- **Information shown**
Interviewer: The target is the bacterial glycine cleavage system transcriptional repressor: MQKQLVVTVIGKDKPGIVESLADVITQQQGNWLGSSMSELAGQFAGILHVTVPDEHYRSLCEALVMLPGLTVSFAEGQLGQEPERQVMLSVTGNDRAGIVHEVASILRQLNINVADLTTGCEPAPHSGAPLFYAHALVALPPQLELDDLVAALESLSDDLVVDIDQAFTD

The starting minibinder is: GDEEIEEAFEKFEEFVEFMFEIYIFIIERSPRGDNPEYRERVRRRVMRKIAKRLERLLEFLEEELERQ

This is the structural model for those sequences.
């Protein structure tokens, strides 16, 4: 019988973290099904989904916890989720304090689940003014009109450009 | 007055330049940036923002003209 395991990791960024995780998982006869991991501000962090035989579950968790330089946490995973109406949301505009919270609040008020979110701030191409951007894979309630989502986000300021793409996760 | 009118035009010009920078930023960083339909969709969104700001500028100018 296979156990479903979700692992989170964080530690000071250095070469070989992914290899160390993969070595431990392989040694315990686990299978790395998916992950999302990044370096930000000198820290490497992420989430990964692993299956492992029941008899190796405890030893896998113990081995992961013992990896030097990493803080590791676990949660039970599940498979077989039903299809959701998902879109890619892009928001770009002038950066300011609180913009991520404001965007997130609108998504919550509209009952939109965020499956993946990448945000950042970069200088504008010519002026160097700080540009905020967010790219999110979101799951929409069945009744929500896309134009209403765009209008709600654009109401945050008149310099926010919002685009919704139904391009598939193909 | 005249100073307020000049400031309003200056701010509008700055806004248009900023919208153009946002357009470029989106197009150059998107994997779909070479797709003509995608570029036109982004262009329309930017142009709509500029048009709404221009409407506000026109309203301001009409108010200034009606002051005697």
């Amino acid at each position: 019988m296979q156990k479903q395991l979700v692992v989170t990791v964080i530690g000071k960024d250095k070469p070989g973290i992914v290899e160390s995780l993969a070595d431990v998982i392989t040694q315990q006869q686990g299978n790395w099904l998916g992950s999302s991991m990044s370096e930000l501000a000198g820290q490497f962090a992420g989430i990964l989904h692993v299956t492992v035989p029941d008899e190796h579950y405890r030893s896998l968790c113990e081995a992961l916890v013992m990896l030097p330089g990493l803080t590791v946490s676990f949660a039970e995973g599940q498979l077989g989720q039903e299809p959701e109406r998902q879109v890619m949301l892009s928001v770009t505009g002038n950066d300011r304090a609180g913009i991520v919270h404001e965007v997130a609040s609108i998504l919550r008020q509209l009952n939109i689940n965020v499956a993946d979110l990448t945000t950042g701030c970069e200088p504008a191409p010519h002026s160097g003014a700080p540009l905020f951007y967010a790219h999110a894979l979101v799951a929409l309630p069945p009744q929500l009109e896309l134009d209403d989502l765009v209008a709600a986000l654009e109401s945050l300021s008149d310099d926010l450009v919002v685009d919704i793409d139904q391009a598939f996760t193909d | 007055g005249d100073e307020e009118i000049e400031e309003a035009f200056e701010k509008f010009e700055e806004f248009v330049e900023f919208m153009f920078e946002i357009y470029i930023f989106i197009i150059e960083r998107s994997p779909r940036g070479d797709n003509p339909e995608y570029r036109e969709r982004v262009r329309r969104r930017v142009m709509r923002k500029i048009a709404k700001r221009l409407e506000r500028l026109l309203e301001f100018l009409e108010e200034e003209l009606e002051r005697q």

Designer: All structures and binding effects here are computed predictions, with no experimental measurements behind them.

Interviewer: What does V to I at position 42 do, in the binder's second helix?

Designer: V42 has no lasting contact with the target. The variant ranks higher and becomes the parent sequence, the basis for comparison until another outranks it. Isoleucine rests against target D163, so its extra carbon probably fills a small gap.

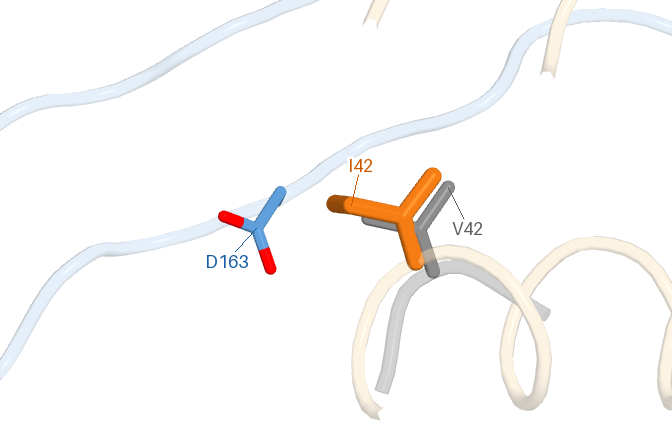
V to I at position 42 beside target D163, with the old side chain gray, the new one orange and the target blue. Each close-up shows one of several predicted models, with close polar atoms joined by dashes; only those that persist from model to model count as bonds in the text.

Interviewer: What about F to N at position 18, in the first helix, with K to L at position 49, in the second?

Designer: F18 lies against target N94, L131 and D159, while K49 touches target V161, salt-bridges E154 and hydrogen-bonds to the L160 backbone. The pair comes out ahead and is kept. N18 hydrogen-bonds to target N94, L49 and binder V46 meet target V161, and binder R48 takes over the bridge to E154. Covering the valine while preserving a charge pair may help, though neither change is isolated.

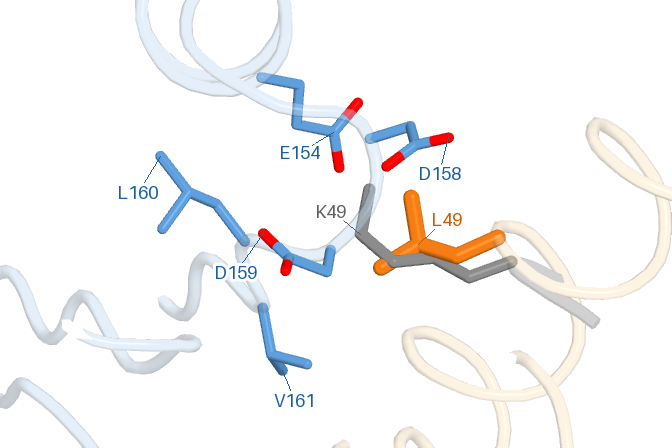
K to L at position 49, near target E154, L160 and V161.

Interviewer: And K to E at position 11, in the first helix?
* * *
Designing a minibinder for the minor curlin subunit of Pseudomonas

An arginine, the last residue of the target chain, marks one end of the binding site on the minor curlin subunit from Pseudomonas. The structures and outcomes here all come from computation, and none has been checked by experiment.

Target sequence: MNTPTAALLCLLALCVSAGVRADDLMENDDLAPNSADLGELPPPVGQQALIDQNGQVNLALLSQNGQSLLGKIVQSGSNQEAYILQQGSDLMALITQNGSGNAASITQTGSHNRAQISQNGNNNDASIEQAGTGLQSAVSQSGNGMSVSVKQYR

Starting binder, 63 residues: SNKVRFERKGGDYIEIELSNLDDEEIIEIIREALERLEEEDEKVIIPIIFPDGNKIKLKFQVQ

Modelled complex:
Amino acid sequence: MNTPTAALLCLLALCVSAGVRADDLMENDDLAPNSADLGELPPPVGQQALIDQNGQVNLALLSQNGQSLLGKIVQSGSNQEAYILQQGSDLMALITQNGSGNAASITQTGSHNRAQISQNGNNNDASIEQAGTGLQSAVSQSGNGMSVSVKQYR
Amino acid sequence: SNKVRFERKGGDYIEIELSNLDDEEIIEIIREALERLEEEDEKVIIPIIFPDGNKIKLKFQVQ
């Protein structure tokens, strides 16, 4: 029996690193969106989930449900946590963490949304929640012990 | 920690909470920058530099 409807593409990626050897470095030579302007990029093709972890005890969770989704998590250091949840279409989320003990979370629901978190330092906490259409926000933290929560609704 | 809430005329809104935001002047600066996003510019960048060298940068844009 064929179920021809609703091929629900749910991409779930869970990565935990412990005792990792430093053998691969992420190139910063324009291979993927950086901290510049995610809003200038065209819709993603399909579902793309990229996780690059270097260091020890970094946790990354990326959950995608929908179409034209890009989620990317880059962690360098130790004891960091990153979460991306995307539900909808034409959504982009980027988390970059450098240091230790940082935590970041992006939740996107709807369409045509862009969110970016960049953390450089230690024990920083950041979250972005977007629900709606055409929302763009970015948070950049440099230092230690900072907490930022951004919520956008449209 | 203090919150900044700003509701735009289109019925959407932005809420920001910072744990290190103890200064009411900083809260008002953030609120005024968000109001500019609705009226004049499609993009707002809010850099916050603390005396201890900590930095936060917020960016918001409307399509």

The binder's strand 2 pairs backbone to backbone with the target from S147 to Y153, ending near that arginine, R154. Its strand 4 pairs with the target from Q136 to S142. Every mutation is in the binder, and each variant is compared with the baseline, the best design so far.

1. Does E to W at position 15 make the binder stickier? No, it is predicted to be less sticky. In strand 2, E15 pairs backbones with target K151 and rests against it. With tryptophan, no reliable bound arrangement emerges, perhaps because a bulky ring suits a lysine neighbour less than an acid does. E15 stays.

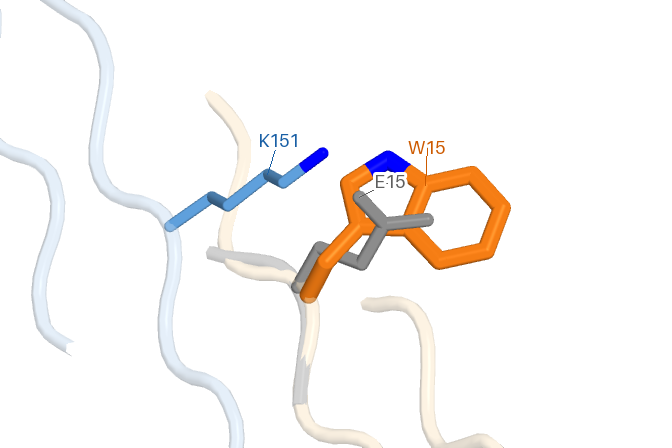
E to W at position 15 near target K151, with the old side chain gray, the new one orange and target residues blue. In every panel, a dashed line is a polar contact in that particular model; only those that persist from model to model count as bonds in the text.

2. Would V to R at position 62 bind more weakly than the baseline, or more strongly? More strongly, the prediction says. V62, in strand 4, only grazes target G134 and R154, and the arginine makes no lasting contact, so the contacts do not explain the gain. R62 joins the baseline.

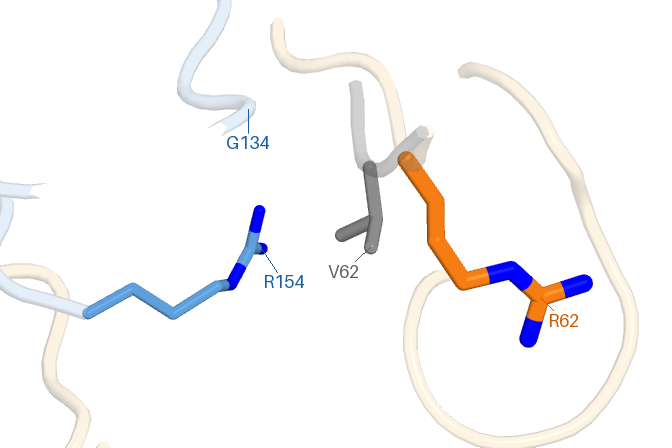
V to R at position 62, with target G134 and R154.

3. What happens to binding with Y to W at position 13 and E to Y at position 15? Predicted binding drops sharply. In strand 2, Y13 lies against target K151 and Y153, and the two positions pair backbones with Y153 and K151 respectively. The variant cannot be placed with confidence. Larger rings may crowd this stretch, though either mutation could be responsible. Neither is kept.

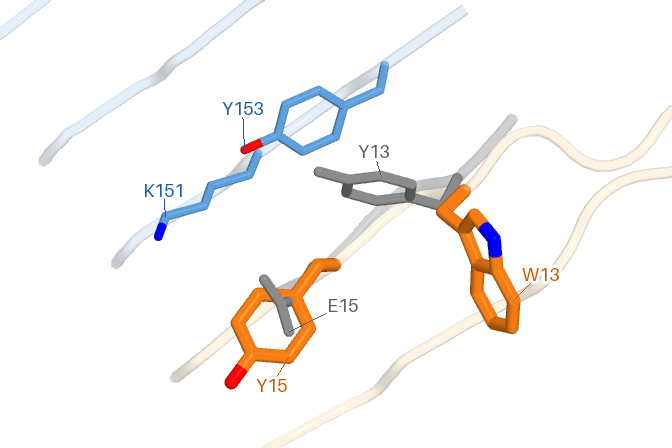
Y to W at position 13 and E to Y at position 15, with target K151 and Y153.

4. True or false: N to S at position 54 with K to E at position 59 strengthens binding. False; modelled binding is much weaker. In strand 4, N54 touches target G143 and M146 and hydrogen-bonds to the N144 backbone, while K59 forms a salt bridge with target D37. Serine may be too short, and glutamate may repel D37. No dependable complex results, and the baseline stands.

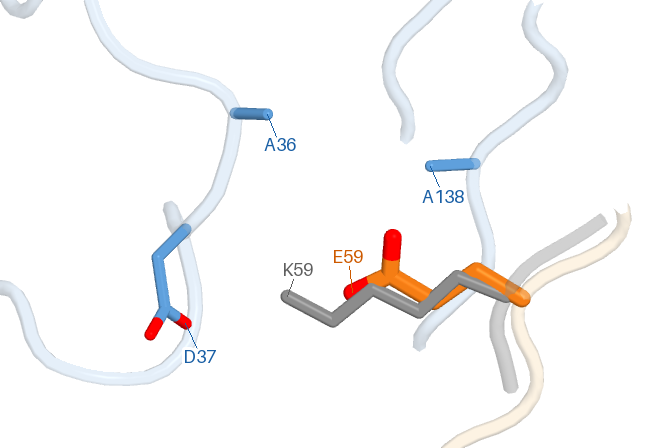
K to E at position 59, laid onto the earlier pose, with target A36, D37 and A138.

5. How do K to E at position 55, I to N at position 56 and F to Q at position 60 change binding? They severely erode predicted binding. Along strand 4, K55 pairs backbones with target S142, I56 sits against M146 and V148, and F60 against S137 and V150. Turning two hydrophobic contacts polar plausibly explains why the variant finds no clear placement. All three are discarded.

- **Task instructions**
Print, word for word, the lines above that run from the line containing "K151 and Y153." to the line containing "5. How do K", both included. Keep the pictures out.

- **Exercise response**
Y to W at position 13 and E to Y at position 15, with target K151 and Y153.

4. True or false: N to S at position 54 with K to E at position 59 strengthens binding. False; modelled binding is much weaker. In strand 4, N54 touches target G143 and M146 and hydrogen-bonds to the N144 backbone, while K59 forms a salt bridge with target D37. Serine may be too short, and glutamate may repel D37. No dependable complex results, and the baseline stands.

K to E at position 59, laid onto the earlier pose, with target A36, D37 and A138.

5. How do K to E at position 55, I to N at position 56 and F to Q at position 60 change binding? They severely erode predicted binding. Along strand 4, K55 pairs backbones with target S142, I56 sits against M146 and V148, and F60 against S137 and V150. Turning two hydrophobic contacts polar plausibly explains why the variant finds no clear placement. All three are discarded.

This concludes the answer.